> _Records drawn from a dataset_
====

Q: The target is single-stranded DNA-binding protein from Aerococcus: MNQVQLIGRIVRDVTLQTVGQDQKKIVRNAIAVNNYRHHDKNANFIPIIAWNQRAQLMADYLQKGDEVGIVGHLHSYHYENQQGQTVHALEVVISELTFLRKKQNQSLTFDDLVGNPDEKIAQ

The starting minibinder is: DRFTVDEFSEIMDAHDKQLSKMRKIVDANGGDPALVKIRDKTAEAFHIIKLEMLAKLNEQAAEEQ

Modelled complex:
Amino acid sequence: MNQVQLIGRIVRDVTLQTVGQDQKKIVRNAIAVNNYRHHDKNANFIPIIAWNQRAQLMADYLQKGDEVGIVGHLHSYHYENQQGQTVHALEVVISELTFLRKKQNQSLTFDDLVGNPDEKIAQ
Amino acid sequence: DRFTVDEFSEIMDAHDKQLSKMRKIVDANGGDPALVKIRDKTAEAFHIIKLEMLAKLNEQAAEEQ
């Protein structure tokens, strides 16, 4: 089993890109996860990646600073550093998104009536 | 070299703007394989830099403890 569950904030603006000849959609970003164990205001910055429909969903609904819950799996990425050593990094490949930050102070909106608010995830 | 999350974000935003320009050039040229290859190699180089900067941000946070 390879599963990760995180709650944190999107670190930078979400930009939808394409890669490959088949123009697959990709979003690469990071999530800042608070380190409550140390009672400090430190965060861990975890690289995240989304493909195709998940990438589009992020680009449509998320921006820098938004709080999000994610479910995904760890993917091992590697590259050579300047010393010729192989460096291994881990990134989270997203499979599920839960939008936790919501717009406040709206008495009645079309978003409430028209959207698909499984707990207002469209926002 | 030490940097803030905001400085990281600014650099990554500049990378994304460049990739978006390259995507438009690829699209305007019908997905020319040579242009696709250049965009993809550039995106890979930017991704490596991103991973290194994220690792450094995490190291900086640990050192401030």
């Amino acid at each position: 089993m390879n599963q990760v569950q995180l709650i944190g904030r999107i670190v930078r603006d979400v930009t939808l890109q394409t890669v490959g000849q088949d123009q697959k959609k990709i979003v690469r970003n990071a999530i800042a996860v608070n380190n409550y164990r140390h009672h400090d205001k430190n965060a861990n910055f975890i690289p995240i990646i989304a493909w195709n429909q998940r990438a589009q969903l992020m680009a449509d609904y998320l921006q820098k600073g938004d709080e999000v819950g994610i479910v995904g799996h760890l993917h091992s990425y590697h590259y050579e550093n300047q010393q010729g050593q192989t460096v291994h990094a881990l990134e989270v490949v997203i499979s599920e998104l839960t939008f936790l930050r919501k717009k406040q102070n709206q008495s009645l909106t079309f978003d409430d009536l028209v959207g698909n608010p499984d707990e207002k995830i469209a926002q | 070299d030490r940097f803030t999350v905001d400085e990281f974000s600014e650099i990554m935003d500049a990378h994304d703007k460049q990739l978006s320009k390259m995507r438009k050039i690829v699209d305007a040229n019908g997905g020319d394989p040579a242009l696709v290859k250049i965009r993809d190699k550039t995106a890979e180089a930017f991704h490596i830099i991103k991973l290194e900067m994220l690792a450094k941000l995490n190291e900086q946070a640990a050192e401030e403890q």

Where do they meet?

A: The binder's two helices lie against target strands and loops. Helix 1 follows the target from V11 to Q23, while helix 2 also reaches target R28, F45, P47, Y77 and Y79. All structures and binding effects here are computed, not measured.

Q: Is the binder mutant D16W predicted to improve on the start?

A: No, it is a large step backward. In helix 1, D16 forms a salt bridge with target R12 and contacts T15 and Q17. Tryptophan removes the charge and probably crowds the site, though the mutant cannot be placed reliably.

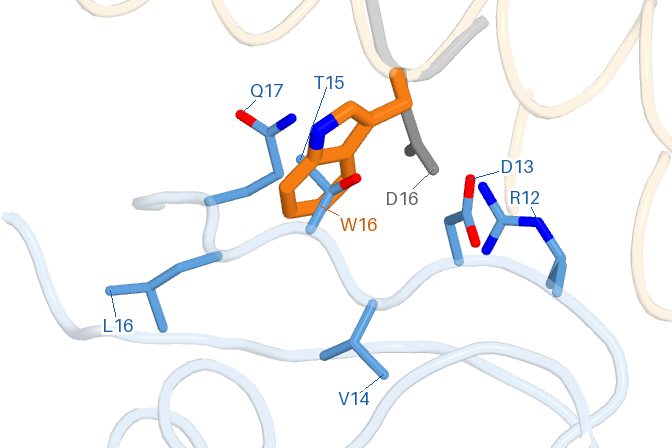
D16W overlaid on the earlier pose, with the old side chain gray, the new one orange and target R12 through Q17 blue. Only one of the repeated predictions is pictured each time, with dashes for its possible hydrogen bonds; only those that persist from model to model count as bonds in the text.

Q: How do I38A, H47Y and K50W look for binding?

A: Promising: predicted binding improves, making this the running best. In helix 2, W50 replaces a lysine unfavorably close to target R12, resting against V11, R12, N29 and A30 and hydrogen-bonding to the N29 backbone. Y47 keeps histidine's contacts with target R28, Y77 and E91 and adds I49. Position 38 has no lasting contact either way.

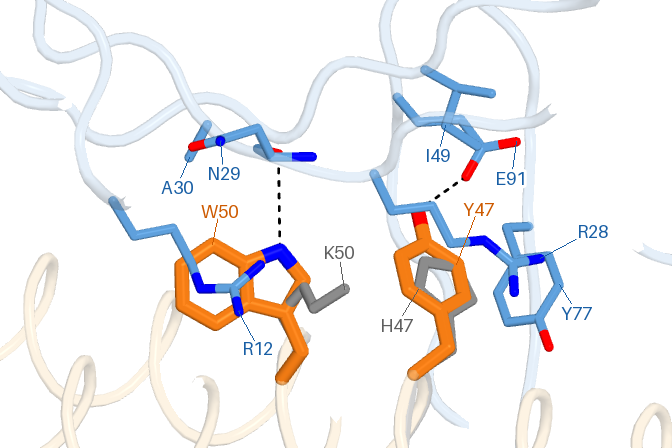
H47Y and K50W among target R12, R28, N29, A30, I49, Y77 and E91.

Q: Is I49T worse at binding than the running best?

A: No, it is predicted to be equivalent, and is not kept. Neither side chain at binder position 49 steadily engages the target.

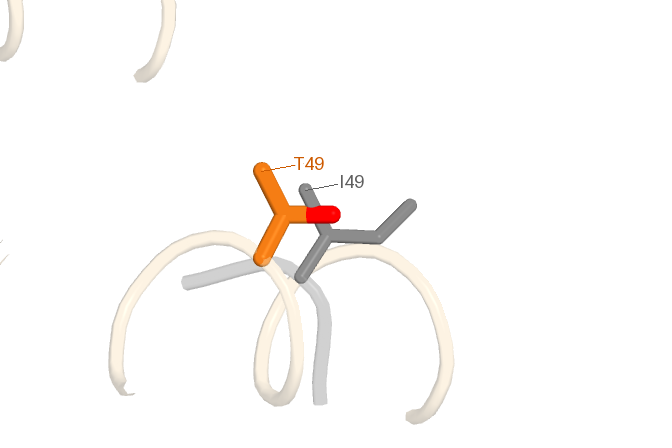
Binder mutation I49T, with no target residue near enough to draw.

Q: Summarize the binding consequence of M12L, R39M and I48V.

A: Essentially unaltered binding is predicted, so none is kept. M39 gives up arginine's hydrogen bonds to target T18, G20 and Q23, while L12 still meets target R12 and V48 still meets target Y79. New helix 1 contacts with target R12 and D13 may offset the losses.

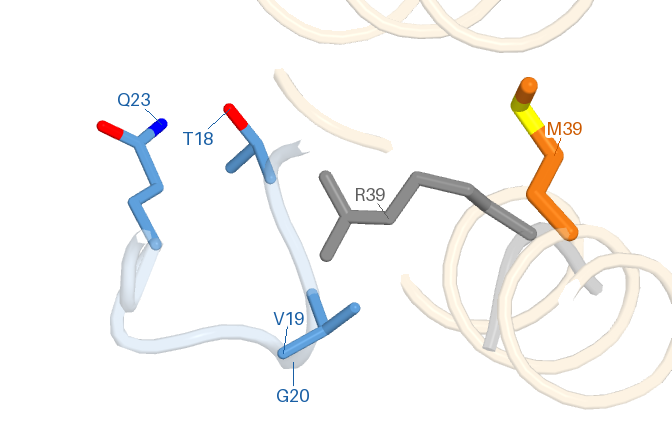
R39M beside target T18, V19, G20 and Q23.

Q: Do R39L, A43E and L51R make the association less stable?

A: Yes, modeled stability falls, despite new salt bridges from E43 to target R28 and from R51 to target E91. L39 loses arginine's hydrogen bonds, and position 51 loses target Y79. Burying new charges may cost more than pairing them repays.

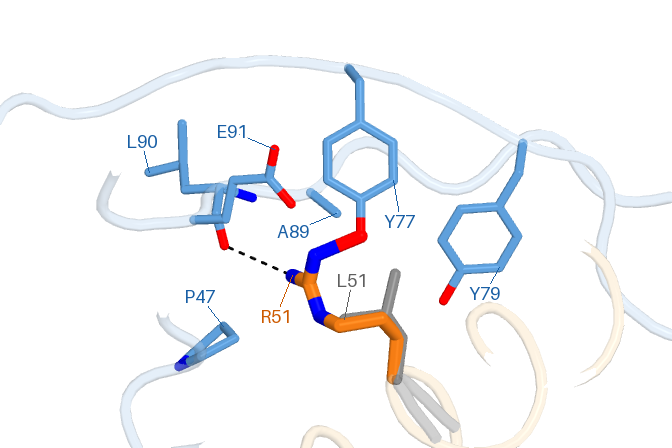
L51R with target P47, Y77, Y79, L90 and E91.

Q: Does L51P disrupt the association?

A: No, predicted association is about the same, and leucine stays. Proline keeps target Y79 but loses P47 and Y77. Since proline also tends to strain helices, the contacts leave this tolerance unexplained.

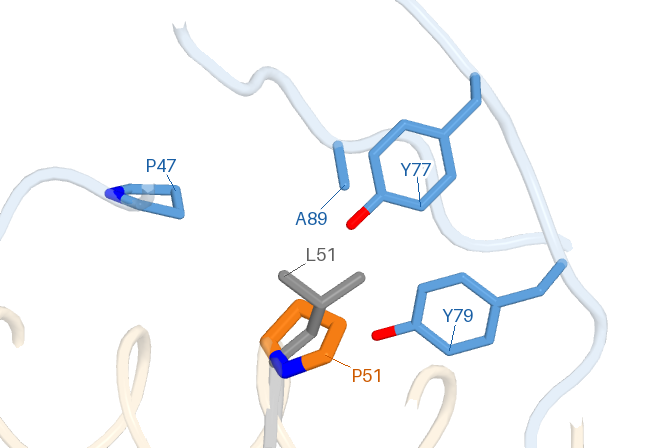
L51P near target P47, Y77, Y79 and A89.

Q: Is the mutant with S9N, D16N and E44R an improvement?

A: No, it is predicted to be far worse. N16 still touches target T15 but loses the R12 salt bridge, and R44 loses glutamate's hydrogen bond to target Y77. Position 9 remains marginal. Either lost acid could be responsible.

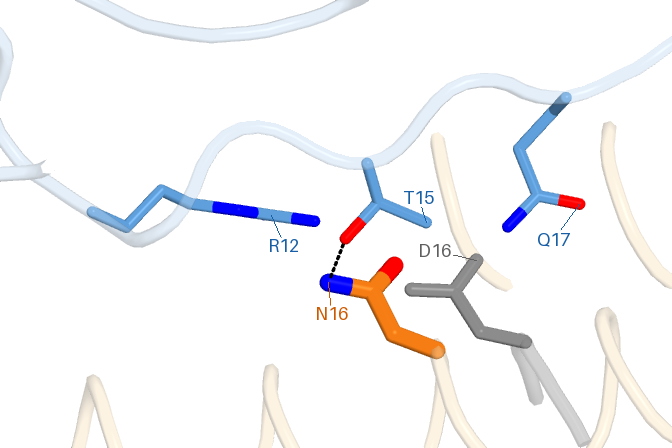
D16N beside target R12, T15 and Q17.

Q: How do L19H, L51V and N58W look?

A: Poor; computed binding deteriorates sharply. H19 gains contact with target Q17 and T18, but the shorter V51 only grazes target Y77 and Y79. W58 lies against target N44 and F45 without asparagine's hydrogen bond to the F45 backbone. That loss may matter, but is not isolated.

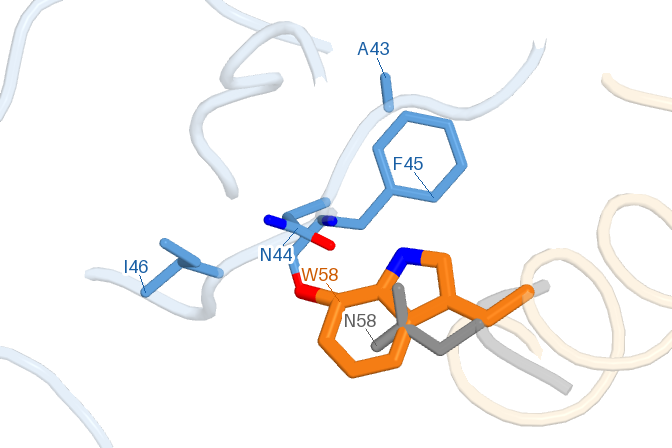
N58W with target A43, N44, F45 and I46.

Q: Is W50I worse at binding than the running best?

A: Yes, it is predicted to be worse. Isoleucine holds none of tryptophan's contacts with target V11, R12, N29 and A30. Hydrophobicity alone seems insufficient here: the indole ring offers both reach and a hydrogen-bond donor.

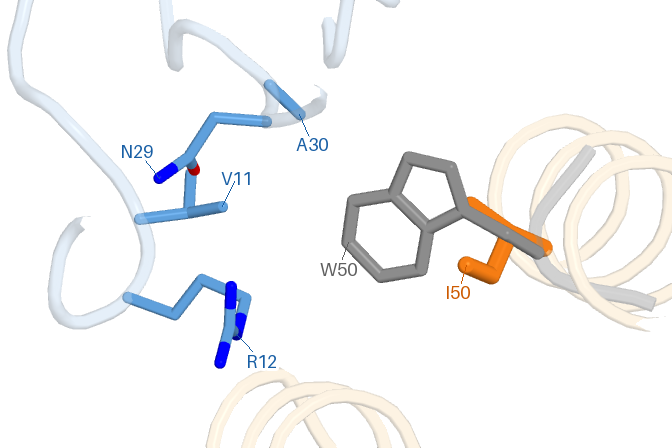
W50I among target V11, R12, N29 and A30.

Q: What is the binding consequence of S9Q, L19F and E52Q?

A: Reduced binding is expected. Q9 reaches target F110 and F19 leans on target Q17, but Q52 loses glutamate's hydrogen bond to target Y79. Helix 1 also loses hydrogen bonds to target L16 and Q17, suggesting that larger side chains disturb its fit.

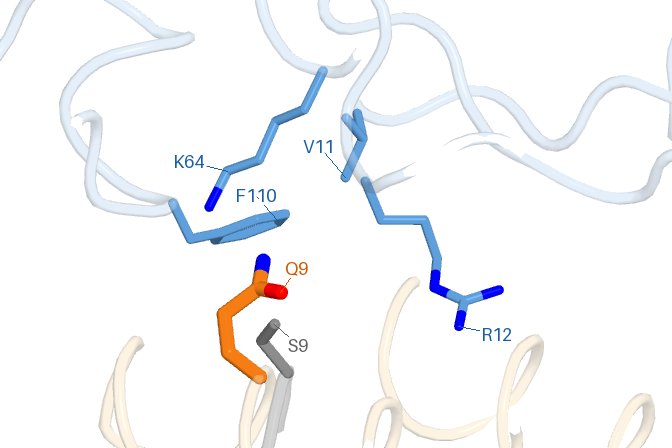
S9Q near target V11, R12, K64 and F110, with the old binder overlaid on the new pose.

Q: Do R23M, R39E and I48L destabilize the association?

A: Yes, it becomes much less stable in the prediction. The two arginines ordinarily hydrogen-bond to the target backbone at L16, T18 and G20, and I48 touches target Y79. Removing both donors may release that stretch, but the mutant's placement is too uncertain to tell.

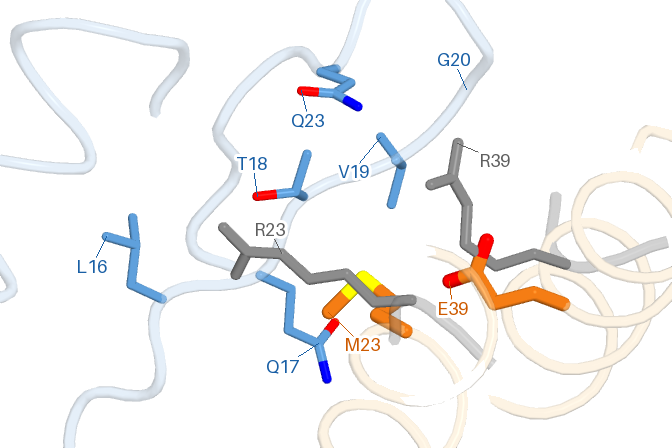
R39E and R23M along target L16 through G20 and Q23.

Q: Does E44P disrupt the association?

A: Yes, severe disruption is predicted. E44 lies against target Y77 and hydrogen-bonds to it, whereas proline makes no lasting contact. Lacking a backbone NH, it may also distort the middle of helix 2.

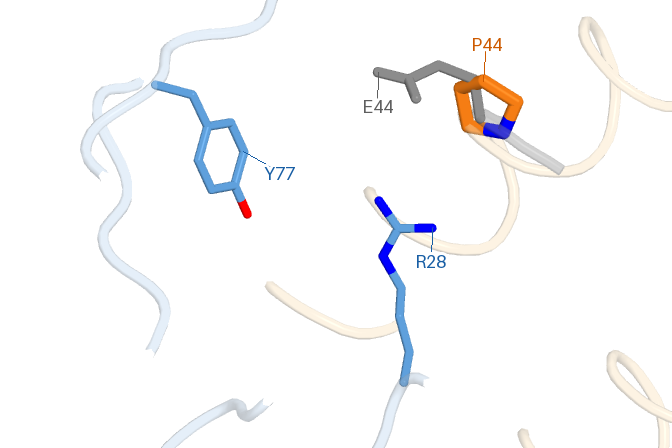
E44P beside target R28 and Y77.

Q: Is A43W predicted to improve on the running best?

====

> _About this task_
Among the entries, work out how many lines include the word "keeps". Answer with that number only.

> _Result for this task_
2